Report how many lines below include "MSEDEKRVLKEVVKFVLKDADEIKIKPIKVIEDGGYIYKYFNIYAKVKGKEKLFKIIVVDDANN", giving the figure alone.

(Records excerpted from a collection)

▬▬▬

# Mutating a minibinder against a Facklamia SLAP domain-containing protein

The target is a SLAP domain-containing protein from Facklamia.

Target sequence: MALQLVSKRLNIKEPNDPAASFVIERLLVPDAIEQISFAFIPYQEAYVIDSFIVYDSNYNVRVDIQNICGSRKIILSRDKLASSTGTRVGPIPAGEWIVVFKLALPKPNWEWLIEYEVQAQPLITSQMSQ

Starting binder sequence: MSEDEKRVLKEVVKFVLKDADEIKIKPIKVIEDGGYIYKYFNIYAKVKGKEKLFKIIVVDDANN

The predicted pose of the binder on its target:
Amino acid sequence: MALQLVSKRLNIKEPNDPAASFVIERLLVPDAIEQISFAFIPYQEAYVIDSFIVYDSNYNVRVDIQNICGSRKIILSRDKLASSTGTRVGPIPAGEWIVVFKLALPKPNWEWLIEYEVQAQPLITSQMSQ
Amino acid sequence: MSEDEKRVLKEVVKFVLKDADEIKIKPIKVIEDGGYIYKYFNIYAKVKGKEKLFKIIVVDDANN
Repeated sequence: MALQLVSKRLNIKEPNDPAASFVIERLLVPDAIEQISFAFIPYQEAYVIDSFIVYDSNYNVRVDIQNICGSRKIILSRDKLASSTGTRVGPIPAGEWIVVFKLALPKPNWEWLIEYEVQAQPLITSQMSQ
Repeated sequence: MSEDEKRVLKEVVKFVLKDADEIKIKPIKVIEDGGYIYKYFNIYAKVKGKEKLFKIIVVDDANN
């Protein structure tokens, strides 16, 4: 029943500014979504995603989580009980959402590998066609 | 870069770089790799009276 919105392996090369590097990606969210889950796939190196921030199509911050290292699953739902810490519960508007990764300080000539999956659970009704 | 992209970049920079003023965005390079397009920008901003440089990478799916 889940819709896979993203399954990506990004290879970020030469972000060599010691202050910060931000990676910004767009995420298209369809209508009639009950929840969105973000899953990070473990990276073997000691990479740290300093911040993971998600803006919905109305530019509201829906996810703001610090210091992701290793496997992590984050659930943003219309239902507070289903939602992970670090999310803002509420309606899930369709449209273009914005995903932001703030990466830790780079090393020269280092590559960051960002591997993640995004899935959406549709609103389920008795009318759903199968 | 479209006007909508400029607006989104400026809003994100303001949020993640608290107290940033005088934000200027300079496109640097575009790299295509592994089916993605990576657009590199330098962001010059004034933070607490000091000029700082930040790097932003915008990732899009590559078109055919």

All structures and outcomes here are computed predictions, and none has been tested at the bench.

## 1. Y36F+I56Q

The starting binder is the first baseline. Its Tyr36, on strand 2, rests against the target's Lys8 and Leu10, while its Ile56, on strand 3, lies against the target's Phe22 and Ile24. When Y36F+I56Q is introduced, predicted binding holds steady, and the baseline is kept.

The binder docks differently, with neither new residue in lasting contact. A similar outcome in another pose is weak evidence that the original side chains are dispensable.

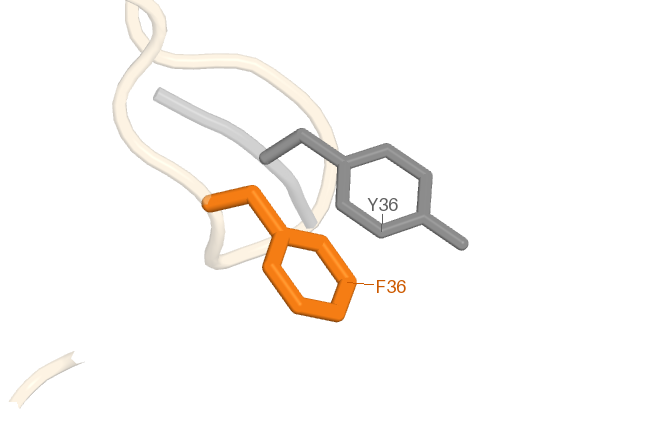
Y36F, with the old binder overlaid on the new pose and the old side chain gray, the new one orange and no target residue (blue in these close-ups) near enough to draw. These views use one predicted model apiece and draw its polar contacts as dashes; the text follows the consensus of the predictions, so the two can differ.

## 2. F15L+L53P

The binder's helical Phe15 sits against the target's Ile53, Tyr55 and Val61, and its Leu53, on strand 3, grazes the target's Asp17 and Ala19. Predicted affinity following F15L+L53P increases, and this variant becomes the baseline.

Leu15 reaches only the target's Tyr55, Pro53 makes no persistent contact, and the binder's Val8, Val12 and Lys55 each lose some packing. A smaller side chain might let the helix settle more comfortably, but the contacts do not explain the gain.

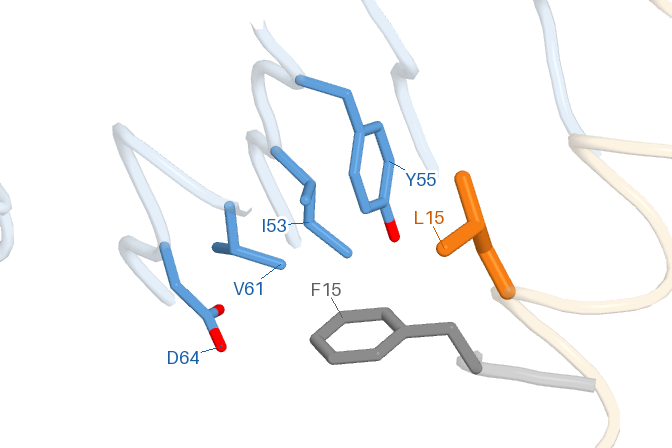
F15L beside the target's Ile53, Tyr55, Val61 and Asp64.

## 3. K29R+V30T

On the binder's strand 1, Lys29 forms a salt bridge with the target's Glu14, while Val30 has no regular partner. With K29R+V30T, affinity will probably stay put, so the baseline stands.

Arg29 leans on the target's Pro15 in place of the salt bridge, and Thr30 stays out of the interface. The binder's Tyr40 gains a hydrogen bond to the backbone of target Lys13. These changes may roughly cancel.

▬▬▬

_Response to this exercise_
3